The fluorescent labeling for all our products is always covalent. In FITC, AR, and TRITC cases, this is achieved through the formation of a thiocarbamate linker.

Yes, we have developed pH probes, dextrans labeled with dual fluorophores for e.g. FITC-TRITC-dextran and FITC-Antonia Red-dextran to achieve accurate pH determination in cells and tissue samples.

Texas Red is a “classic” solution for applications requiring the absence of carboxylates, amides, amines etc. Its attachment to dextran sulfate is possible as a customized dextran derivative upon the customers’ request.

For fixation studies, using a dextran functionalized with amino groups, such as lysine-dextran, is recommended. Lysine has two amino groups: one vicinal to a carbonyl (more acidic) and one basic amino group. The free amino group can readily undergo a condensation reaction, allowing fixation through an imine on tissue pretreated with glutaraldehyde or paraformaldehyde (PFA). This method ensures that suitable fluorescent labeling can be used to monitor the tissue area of interest.

To minimize autofluorescence and ensure successful fluorescence labeling, we recommend using the deep-red emitting dye ATTO-647N, which absorbs at 647 nm and emits light at approximately 665 nm (clean-red), well away from tissue autofluorescence. Combining two dyes, such as FITC-TRITC-dextran and ATTO488-ATTO647N-dextran at 4 and 10 kDa, can help distinguish different areas, such as the interstitial space and blood vessels. This approach avoids tissue autofluorescence and provides a very clean-red emission at 647 nm.

We provide ATTO647n-lysine-dextran as a standard product in our catalog that is fixable. However, we can always produce a non-fixable dextran labeled with the ATTO647n dye as a CSP (customer specific product).

The degree of fluorochrome binding typically remains consistent and is not dependent on the size of dextrans. We supply dextrans of various molecular sizes with remarkably similar degrees of labeling. Interestingly, different sizes of dextran exhibit nearly equivalent binding sites on glucose compared to the smaller ones. Dextrans generally behave as linear molecules rather than globular ones, so the entanglement of chains does not create sites with low accessibility for the dye. Consequently, the variations among the different sizes of dextrans we provide are minimal.

Yes. TdB Labs can conjugate dextran 10kDa with Oregon Green 488 dye and Fluorescein sodium as a customized product upon request.

All high molecular dextran derivatives (≥150 kDa), with or without an attached dye, will be soluble when heated to 50 °C during continuous stirring for 30 min.

FITC inulin, and in some cases also blue dextrans, will be soluble when heated to 80 °C during continuous stirring.

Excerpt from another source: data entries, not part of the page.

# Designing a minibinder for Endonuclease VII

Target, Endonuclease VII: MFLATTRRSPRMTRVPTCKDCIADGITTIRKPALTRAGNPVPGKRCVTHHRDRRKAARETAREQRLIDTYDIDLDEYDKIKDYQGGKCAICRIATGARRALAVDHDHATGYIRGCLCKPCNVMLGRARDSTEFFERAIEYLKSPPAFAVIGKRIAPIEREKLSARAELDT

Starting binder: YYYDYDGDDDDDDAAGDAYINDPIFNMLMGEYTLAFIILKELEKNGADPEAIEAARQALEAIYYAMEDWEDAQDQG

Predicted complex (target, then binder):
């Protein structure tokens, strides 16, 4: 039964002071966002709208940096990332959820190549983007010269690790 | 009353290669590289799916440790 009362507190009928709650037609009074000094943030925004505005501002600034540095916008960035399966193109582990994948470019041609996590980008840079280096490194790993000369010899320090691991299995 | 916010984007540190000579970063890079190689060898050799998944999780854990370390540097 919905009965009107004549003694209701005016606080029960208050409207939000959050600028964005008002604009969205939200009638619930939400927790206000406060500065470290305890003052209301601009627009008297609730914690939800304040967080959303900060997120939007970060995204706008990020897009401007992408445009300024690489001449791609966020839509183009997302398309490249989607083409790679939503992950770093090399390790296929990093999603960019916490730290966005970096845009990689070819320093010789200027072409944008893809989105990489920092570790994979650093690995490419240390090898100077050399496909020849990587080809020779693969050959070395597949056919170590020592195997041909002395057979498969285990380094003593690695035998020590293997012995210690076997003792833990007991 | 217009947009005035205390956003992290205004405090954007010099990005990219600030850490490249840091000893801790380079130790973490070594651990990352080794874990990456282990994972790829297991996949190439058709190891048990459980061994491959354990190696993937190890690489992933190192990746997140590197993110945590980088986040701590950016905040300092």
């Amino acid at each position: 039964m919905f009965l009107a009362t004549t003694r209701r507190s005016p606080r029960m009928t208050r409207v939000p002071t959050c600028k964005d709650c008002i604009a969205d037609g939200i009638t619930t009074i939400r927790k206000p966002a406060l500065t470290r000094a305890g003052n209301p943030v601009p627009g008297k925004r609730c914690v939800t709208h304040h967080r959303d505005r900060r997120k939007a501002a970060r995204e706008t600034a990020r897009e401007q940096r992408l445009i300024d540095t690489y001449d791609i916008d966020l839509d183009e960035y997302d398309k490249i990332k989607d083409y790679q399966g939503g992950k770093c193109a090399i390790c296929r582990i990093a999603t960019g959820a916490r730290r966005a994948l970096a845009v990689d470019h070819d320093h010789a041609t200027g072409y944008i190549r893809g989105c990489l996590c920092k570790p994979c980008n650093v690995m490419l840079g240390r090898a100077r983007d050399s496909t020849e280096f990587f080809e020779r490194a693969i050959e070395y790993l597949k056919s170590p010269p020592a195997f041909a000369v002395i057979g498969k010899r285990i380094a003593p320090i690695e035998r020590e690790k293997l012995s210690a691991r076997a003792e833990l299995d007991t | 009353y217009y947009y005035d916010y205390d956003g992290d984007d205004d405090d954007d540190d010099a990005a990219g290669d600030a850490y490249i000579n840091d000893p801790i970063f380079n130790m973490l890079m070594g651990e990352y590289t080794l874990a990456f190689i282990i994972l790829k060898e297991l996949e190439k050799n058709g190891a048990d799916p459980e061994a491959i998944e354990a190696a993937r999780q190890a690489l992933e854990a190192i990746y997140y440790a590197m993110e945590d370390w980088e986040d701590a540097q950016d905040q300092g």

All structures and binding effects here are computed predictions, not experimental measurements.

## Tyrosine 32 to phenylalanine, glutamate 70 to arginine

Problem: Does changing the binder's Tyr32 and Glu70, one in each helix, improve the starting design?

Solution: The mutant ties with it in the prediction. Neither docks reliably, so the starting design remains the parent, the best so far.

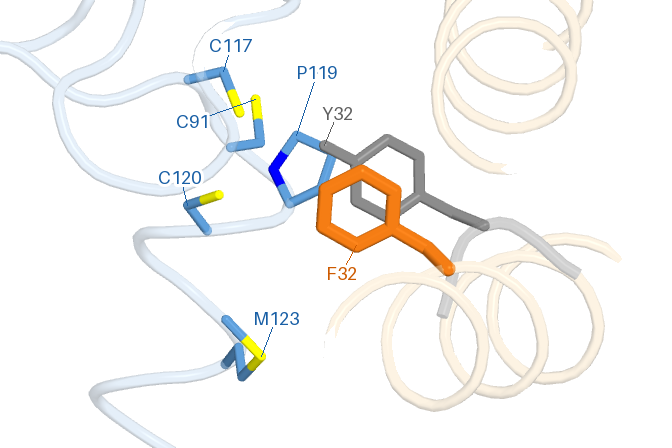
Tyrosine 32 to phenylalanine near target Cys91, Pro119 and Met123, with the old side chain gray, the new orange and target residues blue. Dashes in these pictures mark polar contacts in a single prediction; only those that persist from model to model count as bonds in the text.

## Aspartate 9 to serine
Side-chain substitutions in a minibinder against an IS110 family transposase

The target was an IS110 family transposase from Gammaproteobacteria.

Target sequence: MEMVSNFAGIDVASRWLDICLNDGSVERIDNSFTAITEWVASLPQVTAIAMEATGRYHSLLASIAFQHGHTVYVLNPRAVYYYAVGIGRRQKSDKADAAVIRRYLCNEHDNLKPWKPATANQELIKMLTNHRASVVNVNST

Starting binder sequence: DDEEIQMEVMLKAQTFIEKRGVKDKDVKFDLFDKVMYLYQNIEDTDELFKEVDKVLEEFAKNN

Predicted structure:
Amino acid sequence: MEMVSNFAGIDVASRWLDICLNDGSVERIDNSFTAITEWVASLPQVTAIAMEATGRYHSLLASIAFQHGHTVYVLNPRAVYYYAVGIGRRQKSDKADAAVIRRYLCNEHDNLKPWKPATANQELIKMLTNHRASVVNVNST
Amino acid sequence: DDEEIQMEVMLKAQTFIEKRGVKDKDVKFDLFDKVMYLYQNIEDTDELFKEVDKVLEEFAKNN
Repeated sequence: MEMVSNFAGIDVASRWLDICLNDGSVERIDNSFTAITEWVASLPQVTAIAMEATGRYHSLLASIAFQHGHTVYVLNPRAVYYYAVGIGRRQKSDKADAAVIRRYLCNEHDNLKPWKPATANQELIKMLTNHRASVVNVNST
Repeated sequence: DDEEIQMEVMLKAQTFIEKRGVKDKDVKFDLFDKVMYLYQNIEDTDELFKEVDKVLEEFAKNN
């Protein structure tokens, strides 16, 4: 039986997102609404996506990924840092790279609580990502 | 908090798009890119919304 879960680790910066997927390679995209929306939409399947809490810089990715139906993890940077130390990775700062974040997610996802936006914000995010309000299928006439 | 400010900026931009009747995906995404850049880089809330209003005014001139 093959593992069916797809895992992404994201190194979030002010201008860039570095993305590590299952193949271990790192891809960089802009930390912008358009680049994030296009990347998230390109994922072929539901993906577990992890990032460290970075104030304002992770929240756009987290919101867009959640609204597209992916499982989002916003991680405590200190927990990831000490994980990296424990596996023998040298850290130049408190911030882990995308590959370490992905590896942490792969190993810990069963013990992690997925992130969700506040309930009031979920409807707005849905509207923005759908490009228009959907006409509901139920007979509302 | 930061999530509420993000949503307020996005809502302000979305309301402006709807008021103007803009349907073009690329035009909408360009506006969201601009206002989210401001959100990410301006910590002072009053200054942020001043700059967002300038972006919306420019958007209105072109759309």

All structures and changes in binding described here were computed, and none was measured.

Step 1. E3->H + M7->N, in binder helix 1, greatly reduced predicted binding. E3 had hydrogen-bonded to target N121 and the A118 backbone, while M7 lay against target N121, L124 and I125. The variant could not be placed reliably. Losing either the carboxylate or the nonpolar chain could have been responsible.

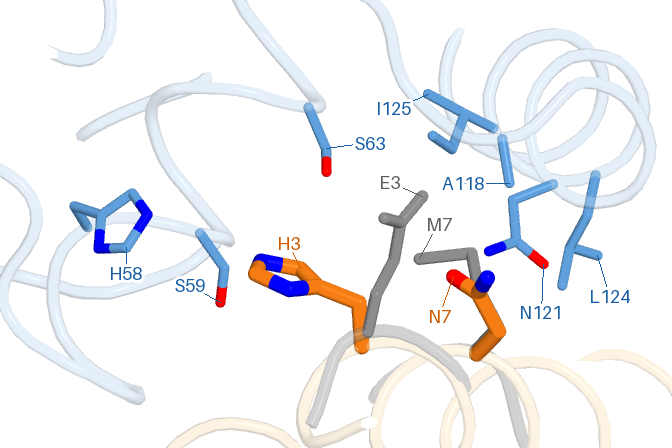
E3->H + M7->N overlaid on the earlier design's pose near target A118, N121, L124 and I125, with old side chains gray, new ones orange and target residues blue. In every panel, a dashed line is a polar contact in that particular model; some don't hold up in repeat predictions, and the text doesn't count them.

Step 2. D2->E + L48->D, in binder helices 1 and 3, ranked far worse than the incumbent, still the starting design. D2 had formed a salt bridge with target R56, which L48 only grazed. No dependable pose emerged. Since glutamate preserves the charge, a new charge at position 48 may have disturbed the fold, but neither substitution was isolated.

DEAE- and CM-dextrans will be dissolved faster if you add the powder to water (not the other way around) during continuous stirring.

Yes, it is possible to have only one thiol per molecule. However, such a functionalization is random which means that to have an average molar ratio CMD/Thiol =1:1, we will risk having some of the molecules unmodified. In other words, the final product will be an ensemble of CMD and CMDSH molecules (where CMD4-SH corresponds to the thiol-modified CMD4). Also, it is worth mentioning that separating CMD4-SH from CMD4 is a difficult task.

Currently, we do not have the exact measurements but the degree of cross-linking in Polysucrose 20 and Polysucrose 40 lies between 5 and 15% (mol/mol).

No, we do not provide sterile products.

No, Pharma grade is not equivalent to GMP grade. Pharma grade products undergo an additional process step to reduce cross-contamination during production, and the product is tested for bioburdens and solvent residues. However, production is not conducted according to GMP standards because we lack the GMP license, which entails more stringent and detailed requirements for the lab environment, facilities, processes, etc.